В самом деле, два эти произведения хронологически гораздо ближе друг к другу, чем к остальным романам Гончарова. Можно даже говорить об их синхронности: время написания «Обломова» окольцовывает годы работы над «Фрегатом» (1848–1852–1857–1858). Несмотря на резкое жанровое различие, обе книги необычайно сильно перекликаются тематически: тема путешествия постоянно присутствует в «Обломове» — то в виде книг, которые читает Илья Ильич, то как пугающая его перспектива заграничной поездки в лечебных целях, то как перечень коммерческо-туристических вояжей Штольца. С другой стороны, тема созерцательного, бессобытийного, погруженного в быт Востока, развитая во «Фрегате», носит явно «обломовский» характер. Почти весь Восток, каким он показан у Гончарова, есть, по сути, громадная, на полмира распростершаяся Обломовка. Иногда при чтении «Фрегата» невольно возникает ощущение, что Илья Ильич незримо участвует в путешествии в качестве созерцателя родственного ему восточного быта и искателя «утраченного рая». Напомним также, какое самодовлеющее место занимает в тексте «Фрегата» тема сна: гончаровский Восток весь как бы окутан сонными испарениями, сказочными миражами. Эта Азия еще не проснулась или, вернее, не пробуждена, ибо сны ее — как уже отчасти и происходит — прервутся достаточно насильственным образом.

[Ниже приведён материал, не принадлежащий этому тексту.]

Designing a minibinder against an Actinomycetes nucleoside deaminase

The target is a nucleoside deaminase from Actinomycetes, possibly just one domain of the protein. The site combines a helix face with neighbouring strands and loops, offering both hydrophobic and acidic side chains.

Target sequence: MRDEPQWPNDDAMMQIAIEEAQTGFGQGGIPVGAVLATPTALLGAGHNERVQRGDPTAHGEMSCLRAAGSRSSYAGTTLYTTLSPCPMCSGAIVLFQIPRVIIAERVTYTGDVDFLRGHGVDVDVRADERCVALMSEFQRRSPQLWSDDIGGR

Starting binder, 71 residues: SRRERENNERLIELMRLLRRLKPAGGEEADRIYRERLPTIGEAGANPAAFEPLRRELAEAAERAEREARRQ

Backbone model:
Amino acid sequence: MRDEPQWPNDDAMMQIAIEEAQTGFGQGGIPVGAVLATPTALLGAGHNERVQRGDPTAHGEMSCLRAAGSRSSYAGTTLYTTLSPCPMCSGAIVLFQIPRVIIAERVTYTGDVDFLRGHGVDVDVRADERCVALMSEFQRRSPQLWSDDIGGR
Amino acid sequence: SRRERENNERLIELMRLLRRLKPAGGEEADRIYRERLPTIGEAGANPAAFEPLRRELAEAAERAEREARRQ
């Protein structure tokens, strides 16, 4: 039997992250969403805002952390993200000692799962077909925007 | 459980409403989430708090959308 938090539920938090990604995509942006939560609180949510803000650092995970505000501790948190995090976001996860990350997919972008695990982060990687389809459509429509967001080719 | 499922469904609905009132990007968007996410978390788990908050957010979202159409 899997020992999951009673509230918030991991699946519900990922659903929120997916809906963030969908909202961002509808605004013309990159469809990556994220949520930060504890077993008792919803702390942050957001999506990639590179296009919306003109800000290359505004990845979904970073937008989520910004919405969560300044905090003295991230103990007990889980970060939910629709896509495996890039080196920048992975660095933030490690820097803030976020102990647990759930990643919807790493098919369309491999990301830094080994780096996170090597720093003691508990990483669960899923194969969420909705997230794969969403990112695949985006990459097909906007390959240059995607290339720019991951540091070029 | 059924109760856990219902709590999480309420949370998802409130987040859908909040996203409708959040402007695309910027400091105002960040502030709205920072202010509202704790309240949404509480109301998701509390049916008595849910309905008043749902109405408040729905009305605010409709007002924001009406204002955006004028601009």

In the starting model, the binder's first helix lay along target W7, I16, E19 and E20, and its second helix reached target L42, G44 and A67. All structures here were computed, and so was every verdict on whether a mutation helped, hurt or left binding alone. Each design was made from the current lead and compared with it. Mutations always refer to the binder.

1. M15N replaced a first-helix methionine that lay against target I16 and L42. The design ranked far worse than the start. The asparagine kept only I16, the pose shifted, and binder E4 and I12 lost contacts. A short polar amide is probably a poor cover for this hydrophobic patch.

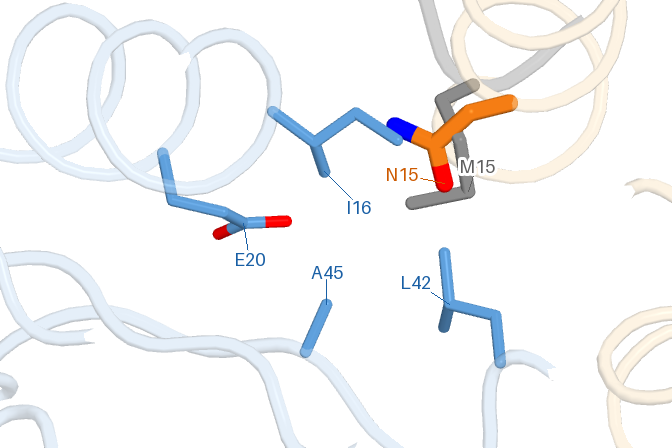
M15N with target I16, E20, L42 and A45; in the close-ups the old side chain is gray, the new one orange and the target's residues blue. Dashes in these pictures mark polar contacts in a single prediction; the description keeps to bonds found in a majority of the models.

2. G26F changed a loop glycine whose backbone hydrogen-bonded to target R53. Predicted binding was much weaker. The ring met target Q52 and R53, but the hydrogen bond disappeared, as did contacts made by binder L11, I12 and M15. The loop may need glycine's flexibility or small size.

Словом, «Фрегат» не может быть по-настоящему понят вне сферы притяжения главного гончаровского романа; в свою очередь, проблемы «Обломова» весьма потеряют в своей полноте, если лишатся проекции на текст «Фрегата «Паллада».

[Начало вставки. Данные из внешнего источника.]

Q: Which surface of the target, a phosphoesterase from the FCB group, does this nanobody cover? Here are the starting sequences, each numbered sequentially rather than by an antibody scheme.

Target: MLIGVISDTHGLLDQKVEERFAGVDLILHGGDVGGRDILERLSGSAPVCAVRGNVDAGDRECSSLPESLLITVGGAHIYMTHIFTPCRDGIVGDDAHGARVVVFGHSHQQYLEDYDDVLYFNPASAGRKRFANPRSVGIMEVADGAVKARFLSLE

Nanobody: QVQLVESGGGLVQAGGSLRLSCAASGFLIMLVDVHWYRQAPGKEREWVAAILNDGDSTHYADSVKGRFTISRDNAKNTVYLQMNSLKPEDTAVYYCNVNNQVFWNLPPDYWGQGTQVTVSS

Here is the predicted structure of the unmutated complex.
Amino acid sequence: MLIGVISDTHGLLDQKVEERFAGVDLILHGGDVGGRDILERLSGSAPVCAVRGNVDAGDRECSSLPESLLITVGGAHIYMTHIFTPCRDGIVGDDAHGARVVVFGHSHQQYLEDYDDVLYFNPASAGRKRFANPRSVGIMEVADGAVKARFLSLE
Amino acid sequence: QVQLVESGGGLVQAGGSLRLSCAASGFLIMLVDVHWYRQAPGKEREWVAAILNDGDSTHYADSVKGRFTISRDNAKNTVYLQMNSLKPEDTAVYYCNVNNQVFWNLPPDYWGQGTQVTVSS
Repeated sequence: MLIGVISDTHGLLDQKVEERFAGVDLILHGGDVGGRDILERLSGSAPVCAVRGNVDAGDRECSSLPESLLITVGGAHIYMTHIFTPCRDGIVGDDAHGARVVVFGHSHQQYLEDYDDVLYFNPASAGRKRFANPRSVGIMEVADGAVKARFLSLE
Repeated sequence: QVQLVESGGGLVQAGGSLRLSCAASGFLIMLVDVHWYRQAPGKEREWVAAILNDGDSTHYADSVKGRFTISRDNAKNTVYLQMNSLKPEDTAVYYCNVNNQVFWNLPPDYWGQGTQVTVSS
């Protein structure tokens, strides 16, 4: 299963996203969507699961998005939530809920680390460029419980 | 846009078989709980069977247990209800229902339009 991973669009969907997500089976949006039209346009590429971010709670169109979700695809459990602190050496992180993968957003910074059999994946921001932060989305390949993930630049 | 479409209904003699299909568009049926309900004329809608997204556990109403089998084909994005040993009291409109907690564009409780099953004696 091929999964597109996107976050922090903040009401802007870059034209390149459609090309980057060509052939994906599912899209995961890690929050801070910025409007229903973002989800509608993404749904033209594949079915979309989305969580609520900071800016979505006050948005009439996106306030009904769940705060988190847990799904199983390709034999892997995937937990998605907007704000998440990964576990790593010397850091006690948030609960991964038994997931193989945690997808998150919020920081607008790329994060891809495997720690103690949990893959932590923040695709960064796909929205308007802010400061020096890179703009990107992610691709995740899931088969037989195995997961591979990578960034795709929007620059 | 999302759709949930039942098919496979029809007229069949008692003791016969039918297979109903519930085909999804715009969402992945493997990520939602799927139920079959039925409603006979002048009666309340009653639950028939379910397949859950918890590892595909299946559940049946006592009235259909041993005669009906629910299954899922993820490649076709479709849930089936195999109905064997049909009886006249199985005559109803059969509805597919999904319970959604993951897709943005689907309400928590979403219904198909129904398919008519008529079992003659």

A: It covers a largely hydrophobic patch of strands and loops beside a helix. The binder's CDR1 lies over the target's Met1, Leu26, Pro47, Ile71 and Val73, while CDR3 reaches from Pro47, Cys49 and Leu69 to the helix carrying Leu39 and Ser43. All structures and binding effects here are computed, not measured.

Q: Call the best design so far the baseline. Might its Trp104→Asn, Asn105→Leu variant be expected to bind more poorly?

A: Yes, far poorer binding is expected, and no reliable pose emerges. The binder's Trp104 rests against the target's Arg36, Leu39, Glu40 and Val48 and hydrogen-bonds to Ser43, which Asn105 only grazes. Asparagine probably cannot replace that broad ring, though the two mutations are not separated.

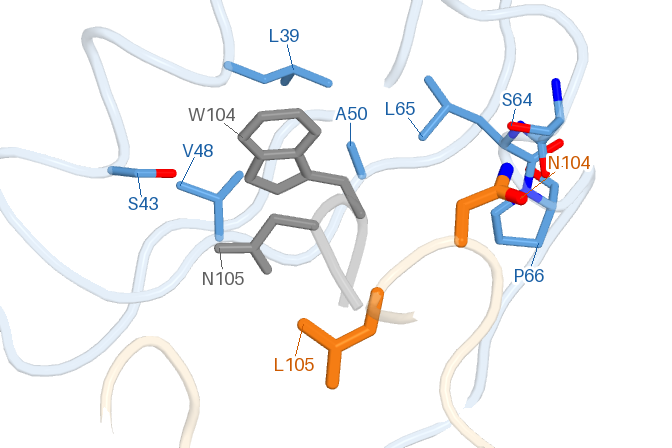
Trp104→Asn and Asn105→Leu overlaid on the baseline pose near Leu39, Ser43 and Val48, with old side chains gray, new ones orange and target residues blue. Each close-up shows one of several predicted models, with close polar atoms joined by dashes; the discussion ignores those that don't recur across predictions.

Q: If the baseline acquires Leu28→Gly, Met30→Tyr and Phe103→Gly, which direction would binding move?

И в той и в другой книгах с громадной силой художественного обобщения, доступной мифологическому реализму Гончарова, описаны последние ночные часы феодального мира и идущее им на смену, еще способное обольстить утро капиталистической действительности. И в той и в другой книгах конфликтно сведены, включены в острый диалог «старая» и «новая» правды. И там и здесь выявлены ограниченность, неполнота, субъективность обеих «правд». Но вопрос о моральном превосходстве какой-либо из ниx остается открытым. По крайней мере, сам автор — писатель Гончаров — не берется произнести окончательное слово в пользу той или другой «правды». Нужно, чтобы прошли десятилетия и объективное суждение сложилось как бы само, помимо воли автора, но на материале его художественных образов, его публицистических раздумий.

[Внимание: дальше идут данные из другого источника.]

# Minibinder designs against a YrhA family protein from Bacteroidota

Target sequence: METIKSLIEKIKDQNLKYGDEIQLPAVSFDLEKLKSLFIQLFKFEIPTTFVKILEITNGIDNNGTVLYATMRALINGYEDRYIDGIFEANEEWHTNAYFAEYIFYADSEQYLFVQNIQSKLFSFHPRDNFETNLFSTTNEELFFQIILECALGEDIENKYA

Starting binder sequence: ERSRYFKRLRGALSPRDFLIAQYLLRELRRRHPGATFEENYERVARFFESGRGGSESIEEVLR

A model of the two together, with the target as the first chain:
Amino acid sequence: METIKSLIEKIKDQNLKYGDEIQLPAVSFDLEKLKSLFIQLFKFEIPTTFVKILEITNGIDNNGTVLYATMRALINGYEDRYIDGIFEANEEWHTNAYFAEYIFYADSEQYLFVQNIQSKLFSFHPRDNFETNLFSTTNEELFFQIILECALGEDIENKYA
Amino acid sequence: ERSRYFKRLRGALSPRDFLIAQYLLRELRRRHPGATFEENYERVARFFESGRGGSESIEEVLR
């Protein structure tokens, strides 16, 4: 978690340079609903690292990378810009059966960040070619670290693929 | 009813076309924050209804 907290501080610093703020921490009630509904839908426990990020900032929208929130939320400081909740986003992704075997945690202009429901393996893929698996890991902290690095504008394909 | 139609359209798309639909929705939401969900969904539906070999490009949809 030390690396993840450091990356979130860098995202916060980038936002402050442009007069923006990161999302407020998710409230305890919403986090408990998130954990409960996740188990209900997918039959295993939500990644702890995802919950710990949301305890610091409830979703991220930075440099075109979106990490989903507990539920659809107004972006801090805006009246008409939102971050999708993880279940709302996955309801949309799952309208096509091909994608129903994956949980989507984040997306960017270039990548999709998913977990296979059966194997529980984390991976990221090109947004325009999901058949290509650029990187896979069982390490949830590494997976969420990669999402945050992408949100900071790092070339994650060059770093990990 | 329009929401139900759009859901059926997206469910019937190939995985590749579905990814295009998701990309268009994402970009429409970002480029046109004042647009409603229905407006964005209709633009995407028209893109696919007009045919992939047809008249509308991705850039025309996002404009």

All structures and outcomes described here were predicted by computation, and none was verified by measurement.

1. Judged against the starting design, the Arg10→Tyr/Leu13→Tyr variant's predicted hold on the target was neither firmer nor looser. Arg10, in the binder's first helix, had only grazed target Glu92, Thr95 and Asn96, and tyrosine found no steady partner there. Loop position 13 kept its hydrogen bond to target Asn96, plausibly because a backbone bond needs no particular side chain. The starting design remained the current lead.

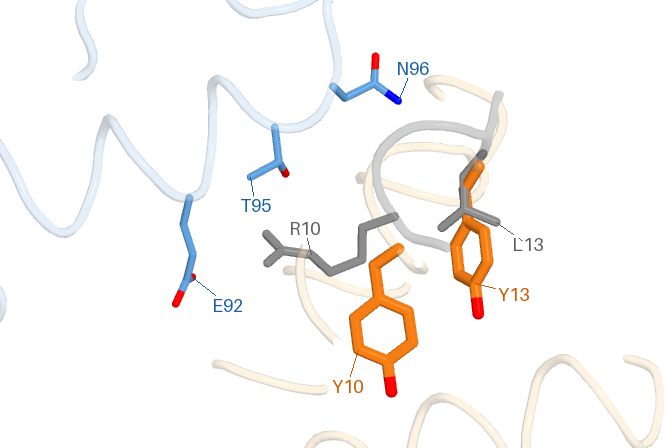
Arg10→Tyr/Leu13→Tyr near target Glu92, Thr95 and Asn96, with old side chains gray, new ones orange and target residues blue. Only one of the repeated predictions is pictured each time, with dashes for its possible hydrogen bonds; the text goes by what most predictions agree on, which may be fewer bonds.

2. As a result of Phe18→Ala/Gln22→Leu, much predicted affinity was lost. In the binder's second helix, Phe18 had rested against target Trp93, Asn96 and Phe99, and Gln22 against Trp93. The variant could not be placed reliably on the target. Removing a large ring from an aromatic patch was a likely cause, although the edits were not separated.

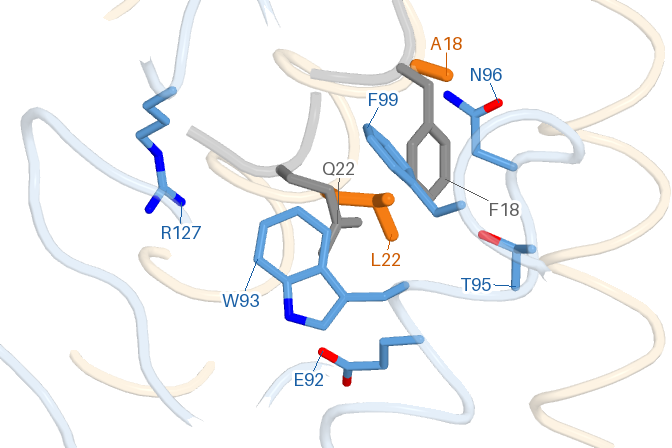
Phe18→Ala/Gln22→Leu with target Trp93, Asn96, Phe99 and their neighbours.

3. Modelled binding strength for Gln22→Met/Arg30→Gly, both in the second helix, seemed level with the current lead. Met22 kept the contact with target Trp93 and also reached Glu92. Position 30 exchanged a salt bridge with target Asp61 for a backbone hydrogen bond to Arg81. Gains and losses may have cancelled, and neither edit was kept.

Близится к концу жизнь Ильи Ильича, напитанная грустными и радостными сновидениями, слезами сожаления об утраченном прошлом и робкими надеждами на то, что прошлое это хоть частично, в каком-то малом, недостижимом для завистливого глаза уголке может быть продлено, передано в пользование детям. Стоит присмотреться к тому, как умирает Обломов. Ведь в смертном часе — в последних словах, жестах, красноречивом взгляде — выговаривается часто вся суть отлетающей жизни. Илья Ильич и здесь верен себе, выбранному раз и навсегда способу существования. Умирает он настолько тихо, незаметно,
«Однажды утром Агафья Матвеевна принесла было ему по обыкновению кофе и застала его так же кротко покоящимся на одре смерти, как на ложе сна…»
Он и не мог умереть иначе. В таком конце обнажился весь смысл человека Обломова. Гончаровым описана здесь одна из самых незаметных, но и самых выразительных смертей, какие мы знаем по русской литературе XIX века. Это, скажем так, глубоко принципиальная смерть. Один сон перетек до капли в другой — Вечный Сон.
Обломов умирает, но «проблема Обломова» удивительно живуча. Обломовская мечта о «полном», «целом» человеке ранит, тревожит, требует ответа.
Конечно, в первую очередь он и сам очень далек от «целого» человека. Не потому ли он «иногда плачет холодными слезами безнадежности по светлом, навсегда угаснувшем идеале жизни…»? Не потому ли отмечает про себя, что ему удалось выразить лишь «возможность идеально покойной стороны человеческого бытия»?